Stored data
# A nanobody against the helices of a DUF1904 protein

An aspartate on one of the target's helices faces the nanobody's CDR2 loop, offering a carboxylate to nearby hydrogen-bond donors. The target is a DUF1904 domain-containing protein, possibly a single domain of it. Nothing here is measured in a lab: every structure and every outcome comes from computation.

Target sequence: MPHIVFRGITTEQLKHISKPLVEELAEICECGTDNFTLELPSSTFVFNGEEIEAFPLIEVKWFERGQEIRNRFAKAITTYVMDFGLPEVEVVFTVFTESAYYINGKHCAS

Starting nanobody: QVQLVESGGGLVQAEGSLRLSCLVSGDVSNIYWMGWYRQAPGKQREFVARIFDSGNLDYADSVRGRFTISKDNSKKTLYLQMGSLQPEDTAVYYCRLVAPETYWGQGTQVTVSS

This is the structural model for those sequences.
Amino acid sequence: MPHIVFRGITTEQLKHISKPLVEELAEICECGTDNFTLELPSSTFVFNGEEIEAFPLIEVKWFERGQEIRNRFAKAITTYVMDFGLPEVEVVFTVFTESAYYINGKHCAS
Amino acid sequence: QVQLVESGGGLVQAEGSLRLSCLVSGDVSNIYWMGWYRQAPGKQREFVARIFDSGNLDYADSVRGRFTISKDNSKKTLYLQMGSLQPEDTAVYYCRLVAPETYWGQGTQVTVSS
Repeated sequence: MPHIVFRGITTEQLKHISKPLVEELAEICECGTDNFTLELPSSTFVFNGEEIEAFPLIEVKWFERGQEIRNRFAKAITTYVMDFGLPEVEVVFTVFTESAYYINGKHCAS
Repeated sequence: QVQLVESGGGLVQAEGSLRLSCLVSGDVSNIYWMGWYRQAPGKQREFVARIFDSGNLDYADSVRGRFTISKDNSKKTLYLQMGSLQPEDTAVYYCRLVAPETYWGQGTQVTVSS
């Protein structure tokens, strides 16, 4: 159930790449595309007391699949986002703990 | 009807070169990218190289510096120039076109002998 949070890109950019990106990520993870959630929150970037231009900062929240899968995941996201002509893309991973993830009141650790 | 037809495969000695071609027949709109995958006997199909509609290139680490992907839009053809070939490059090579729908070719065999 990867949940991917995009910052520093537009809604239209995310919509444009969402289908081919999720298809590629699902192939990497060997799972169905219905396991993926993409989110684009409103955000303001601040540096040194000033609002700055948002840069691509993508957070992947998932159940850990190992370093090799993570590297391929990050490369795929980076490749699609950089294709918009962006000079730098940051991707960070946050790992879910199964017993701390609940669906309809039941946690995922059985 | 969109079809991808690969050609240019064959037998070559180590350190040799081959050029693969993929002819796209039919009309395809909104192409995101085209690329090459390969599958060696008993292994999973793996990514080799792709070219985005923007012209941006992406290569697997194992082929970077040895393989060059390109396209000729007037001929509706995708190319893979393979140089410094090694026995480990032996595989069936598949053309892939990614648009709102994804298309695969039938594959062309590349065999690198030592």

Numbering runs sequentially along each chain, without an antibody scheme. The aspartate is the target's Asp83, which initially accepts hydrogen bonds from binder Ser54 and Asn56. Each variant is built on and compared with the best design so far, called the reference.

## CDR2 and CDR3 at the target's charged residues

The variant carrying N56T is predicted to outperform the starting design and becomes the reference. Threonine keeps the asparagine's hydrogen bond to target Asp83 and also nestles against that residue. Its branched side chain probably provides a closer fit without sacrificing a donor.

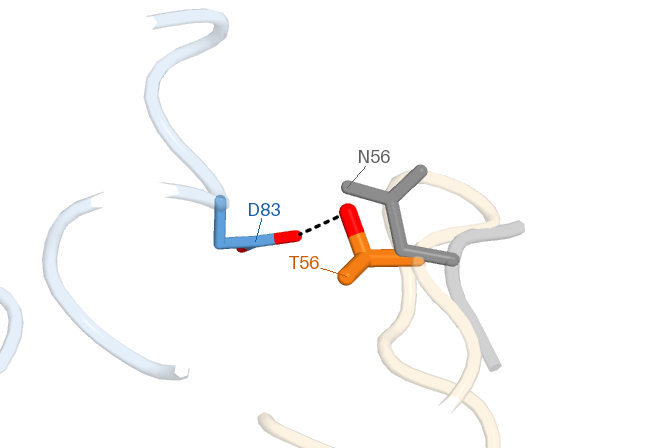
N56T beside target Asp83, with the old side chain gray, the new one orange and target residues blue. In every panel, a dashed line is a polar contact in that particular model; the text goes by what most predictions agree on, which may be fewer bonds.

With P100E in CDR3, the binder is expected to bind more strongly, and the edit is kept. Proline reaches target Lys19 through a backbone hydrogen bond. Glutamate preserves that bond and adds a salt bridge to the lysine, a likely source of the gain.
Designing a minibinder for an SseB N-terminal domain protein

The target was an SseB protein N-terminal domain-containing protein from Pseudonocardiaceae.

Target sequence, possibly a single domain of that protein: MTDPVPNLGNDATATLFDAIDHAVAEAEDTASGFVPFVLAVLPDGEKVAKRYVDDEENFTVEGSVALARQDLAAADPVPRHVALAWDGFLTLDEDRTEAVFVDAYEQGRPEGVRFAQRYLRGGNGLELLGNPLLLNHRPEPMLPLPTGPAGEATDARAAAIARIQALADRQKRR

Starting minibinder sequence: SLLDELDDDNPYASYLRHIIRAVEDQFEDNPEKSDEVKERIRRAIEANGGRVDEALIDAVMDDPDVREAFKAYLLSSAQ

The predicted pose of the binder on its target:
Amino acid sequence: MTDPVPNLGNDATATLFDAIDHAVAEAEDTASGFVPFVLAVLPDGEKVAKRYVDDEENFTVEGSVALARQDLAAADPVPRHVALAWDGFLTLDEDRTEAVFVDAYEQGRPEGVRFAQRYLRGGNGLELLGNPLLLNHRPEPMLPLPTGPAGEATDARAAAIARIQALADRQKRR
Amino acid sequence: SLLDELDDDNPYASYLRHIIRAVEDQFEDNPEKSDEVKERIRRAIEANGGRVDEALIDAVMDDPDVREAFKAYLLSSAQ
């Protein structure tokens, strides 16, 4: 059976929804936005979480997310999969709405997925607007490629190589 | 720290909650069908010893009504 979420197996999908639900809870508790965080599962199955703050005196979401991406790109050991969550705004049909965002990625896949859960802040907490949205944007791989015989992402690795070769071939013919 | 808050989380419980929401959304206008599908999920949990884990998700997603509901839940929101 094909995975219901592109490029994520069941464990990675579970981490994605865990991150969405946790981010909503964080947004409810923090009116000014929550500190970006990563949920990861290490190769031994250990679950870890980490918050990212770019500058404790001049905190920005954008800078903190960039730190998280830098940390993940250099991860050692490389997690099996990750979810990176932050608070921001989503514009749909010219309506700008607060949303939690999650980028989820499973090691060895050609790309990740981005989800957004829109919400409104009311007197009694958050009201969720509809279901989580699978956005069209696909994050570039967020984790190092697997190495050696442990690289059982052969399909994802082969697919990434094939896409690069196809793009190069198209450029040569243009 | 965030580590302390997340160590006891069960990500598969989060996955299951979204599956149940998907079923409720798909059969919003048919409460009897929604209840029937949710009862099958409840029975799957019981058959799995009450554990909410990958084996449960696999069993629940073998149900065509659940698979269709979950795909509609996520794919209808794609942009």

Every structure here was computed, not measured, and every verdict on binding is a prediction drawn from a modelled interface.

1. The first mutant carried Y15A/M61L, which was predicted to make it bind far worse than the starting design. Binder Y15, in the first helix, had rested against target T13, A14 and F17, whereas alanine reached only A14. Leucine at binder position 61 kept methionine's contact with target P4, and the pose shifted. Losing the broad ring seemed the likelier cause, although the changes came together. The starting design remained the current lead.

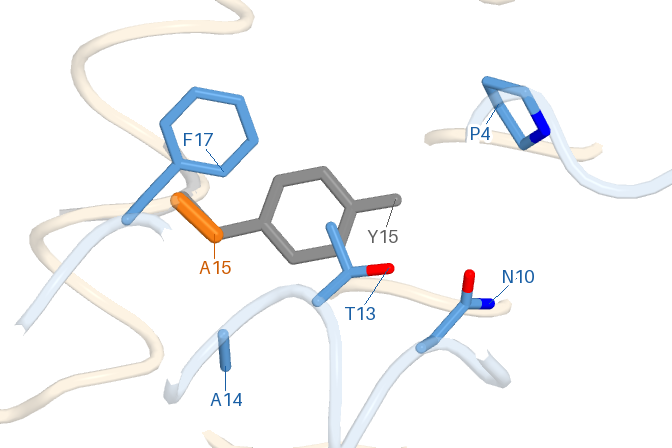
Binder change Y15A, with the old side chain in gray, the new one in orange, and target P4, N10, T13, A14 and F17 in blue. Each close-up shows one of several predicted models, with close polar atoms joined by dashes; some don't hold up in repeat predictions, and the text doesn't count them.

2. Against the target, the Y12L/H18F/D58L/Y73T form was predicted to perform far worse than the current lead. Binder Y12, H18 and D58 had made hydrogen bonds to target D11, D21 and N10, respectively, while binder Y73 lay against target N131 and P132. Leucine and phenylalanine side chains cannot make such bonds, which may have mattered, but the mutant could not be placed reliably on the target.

* **ASSIGNMENT**
Across these entries, count each line where the string "aspartate" shows up. Give only the count.

* **PROBLEM SOLUTION**
2